Последовательность выводного знания о смысле слова определяется особенностями узуса в границах данного языка (своего рода формальное представление системы языка); характер языка ограничивает и возможности выводного (из слова) знания. Так, припоминая слова Томаса Гоббса ( у тех народов, которым свойствен постоянный эллипс глагола-связки быть, невозможен завершающий этап выявления понятия), Лейбниц отказывает этим "восточным" народам и в философии, хотя "их язык в общем-то достаточно богат и развит в выражении самих вещей" посредством образов (III 73). Только эти рассуждения помогают понять, почему в своих первых сближениях индоевропейских языков по их "узусам" Франц Бопп начинал с глагольных корней и прежде всего с тех, которые способствовали воссозданию форм суждения.

197. "Внутренняя сущность находится в вещи", - утверждает Теофил, то есть сам Лейбниц в ответах Локку, - и от своих качеств она отличается "только в отношении к чувствам" (II 344 и I 91). Таково это неопределенное понимание сущности, одновременно и реалистическое, и уже склоняющееся к концептуализму.

Понятие отношения также знакомо Лейбницу, он знает привативность как способ различения (II 128), хотя еще и в полном соответствии с этимологией латинского privativus 'отрицательный'- как идеи отрицательных качеств (маркировка по немаркированному члену привативной оппозиции). Этот выбор на данном этапе осмысления привативности понятен: при переходе от средневековых градуальных к концептуально привативным оппозициям внимание останавливается на той стороне иерархического спектра, которая выделена полным отсутствием признака (сходство по традиции представляется еще более важным, чем различие).

При этом совершенство предстает как количество сущности, а не его качество, поскольку сама сущность и определяет качества всякого явления; сама по себе сущность есть принцип вещи (I 209), а самое последнее основание вещей есть существо, то есть Бог (I 234), которое пребывает, но не существует, поскольку "существовать значит существовать в пространстве" и во времени как тело (I 79). Синкретизм сущего, представленного в конкретных проявлениях существа, сущности и существования, столь же понятен в этой точке зрения, как и синкретизм пространства и времени, или (в других измерениях) концепта и понятия. Иерархия существа - сущего - существования отражает последовательность движения от идеи к понятию через действие образа; на этой иерархии основано выделение частей речи (например, глаголы обозначают "модусы субстанции", а имена существительные - субстанцию (II 306)).
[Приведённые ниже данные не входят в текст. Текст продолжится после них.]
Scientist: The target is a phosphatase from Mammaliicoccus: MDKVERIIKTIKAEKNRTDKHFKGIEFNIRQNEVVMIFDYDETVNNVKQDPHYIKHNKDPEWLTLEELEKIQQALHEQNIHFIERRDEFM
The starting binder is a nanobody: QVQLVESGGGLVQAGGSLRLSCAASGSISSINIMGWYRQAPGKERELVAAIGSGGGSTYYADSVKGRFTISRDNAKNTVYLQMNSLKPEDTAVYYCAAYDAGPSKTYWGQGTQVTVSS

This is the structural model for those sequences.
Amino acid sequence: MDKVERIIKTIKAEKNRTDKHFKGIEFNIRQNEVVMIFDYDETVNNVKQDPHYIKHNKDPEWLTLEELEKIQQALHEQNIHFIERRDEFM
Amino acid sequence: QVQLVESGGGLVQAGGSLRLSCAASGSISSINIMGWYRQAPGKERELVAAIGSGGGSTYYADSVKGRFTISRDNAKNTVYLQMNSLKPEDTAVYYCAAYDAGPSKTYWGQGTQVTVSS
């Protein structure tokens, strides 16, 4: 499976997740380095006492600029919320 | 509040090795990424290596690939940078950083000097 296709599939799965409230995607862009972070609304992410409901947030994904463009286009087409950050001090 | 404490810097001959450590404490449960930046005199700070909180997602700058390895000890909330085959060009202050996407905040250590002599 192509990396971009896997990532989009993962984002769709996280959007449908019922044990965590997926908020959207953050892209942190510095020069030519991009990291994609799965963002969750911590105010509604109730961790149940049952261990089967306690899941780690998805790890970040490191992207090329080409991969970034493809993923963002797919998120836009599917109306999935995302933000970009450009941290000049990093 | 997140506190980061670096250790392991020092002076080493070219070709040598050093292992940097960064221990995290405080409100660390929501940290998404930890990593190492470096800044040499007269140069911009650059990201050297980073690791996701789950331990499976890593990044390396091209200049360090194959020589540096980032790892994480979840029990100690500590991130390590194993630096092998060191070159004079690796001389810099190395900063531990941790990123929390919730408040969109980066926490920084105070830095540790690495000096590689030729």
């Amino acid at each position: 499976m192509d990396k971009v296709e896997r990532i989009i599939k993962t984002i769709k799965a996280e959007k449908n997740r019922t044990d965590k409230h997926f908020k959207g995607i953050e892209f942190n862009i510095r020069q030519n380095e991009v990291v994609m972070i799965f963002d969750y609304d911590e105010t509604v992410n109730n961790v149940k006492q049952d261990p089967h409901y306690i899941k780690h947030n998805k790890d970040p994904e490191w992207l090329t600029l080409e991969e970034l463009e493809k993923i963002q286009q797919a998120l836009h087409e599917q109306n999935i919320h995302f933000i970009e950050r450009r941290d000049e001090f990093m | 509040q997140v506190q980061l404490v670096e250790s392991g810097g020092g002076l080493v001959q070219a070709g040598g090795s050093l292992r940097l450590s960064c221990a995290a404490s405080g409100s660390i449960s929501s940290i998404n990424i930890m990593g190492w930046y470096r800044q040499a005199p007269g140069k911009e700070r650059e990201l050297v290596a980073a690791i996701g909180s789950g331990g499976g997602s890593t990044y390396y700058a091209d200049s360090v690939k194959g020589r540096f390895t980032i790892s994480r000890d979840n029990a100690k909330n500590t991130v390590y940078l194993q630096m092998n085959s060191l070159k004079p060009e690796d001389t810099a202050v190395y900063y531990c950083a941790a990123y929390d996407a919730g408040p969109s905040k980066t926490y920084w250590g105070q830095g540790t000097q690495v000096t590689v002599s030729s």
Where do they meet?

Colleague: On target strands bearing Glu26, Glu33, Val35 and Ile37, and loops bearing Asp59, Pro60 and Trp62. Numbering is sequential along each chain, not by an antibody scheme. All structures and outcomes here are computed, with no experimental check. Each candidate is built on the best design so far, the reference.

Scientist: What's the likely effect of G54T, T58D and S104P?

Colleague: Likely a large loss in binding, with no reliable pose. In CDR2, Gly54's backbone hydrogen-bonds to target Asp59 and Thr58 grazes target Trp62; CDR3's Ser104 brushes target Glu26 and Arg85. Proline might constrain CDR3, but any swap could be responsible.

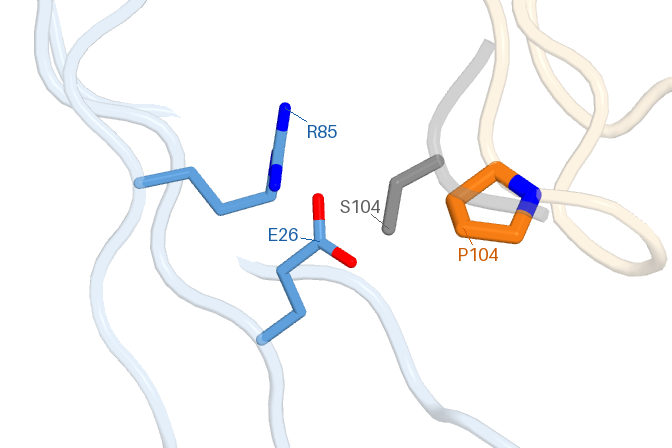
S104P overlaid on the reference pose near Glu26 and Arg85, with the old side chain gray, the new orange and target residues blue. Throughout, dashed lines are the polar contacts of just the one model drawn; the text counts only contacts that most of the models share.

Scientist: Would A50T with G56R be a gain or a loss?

В качестве основной функции языка Лейбниц признает коммуникативную, которая, впрочем, не была бы возможна без речемыслительной: "Слова ... отметки (notae) для нас... и знаки для других" (II 340), хотя, в отличие от идей, значения слов и сами слова произвольны, но "всегда можно свести все употребление данного слова к определенному числу значений" (II 336), из которых лишь одно будет исконным. Другая заветная идея рационального века - составление общей рациональной грамматики также обсуждается Лейбницем (III 422), поскольку, как представляется ему, рациональная идея (понятие) всех языков должна быть одной и той же.

Не забудем, что рассуждение Лейбница исходит из слова, а внимание его направлено на соотношение между идеей и вещью (=понятия и предмета); он рассматривает предметное значение в отношении его к объему понятия (II 327), тем самым продолжая традиционное рассмотрение родо-видовых отношений в границах слова. Метонимический характер таких изменений в содержании слова сохраняется, но все же образование новых слов остается для Лейбница главным процессом при "перемене в обычаях". Вечны не слова, а идеи, которые по-прежнему воспринимаются как основной элемент "треугольника".